Однако История небрежна. Нам не дано знать, кто этот человек, где его искать и какое решение он примет.
Всего этого достаточно, чтобы я почти поверил в судьбу.
Из записок Гая Примуса, Первого лорда Алеры
— Ну пожалуйста, Тави, — упрашивала девушка в предрассветных сумерках возле кухни стедгольда. — Один разок всего.
— Ну, не знаю… — замялся юноша. — Так много дел на сегодня. Она прижалась к нему, и юноша ощутил ее тело, мягкое, восхитительно пахнущее цветами. Она прижалась губами к его щеке.
— Я буду очень, очень признательна, — шепнула она ему на ухо.
— Я… — пробормотал юноша, — я не знаю, гм…

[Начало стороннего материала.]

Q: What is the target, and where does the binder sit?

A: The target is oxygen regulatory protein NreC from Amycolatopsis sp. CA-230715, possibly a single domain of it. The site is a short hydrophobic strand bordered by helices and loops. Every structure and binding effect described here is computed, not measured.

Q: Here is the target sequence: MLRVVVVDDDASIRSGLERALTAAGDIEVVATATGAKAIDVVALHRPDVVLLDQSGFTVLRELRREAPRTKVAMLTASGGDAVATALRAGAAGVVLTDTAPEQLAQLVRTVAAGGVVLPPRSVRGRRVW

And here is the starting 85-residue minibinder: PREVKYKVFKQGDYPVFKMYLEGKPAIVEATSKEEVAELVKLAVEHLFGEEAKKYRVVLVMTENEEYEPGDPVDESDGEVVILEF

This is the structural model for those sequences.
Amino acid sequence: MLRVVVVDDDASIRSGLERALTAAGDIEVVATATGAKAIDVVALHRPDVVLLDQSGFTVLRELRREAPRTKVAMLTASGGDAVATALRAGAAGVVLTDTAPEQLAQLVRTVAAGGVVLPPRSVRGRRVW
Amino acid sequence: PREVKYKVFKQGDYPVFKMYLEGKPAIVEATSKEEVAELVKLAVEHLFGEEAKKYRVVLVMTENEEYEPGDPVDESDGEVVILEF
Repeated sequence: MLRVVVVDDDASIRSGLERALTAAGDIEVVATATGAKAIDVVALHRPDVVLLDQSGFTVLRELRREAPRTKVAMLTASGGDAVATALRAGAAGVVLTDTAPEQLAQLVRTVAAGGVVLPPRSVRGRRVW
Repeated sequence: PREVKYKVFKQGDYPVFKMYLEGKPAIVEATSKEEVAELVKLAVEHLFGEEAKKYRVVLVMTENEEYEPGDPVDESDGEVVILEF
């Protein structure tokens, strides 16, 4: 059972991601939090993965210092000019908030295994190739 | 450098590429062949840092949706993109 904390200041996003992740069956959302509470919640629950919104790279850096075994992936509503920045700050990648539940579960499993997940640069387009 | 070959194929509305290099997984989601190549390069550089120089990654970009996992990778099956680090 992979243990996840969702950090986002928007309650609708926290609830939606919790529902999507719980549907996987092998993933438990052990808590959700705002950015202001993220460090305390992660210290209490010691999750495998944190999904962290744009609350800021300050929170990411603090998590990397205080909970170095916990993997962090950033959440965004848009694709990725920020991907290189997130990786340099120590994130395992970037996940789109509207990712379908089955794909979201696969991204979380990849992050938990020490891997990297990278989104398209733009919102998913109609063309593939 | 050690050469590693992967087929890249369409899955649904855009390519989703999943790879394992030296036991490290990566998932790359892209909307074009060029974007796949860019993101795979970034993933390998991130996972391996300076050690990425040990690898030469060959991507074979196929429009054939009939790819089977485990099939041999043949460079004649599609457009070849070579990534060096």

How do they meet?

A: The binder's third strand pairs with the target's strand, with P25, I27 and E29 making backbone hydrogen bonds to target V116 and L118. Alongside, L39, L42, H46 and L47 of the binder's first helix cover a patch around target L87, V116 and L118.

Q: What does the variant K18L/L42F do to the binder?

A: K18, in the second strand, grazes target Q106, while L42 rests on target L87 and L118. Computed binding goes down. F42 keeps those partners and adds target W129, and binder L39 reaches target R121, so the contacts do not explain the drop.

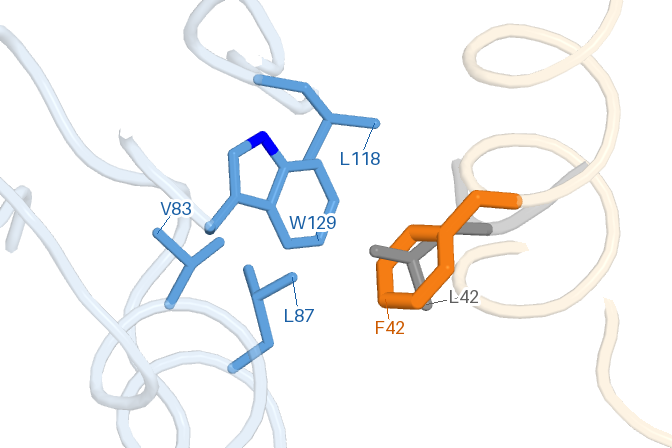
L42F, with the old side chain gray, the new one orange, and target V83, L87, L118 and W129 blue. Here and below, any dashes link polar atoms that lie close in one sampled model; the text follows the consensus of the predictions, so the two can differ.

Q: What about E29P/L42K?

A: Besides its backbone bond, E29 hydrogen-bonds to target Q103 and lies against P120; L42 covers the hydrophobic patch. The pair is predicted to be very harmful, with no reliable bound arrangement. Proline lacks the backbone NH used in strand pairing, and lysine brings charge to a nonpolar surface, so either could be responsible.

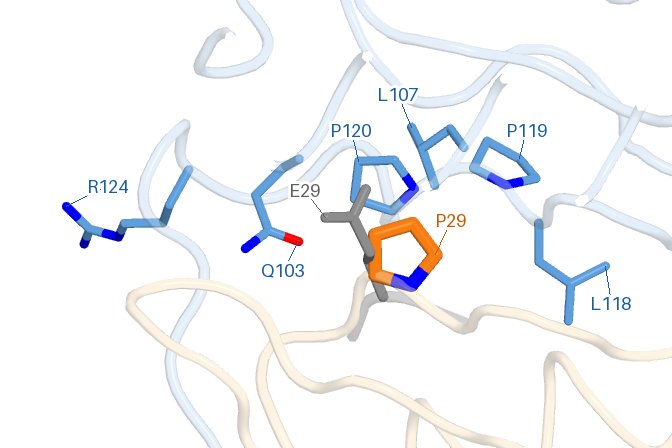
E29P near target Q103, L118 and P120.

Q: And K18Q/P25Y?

Она еще раз поцеловала его в щеку.
— Ну пожалуйста!
Сердце его забилось еще быстрее, а ноги сделались ватными.
— Ладно. Так и быть.
Амара сидела на покачивающейся спине старого самца-гарганта, в который раз обдумывая свой план. Утреннее солнце рассеивало туман и согревало ее. За спиной скрипели колеса тяжело груженой повозки. Невольничий ошейник начал уже натирать кожу, и она твердо решила перед следующим заданием поносить его несколько дней, чтобы привыкнуть.
Если, конечно, останется жива после этого.
Зловещий холодок пробежал по ее спине, и Амара нервно передернула плечами. Она сделала глубокий вдох, выдох и зажмурилась на мгновение, выбрасывая из головы все, кроме непосредственных ощущений: теплого солнца на лице, покачивания спины гарганта, скрипа тележных колес.
— Волнуешься? — поинтересовался мужчина, шагавший рядом с гаргантом.
На руке его болтался кнут, хотя с самого начала путешествия он ни разу не поднимал его. Ему удавалось править этой скотиной, пользуясь одним только поводом, хотя голова его едва доходила ей до поросшего бурой шерстью бедра. Он был одет как простой торговец: коричневые облегающие штаны, крепкие кожаные сандалии и теплая темно-зеленая куртка поверх домотканой рубахи. Длинная накидка — тоже зеленая, лишенная какого-либо орнамента — была перекинута через плечо, ибо день становился все теплее.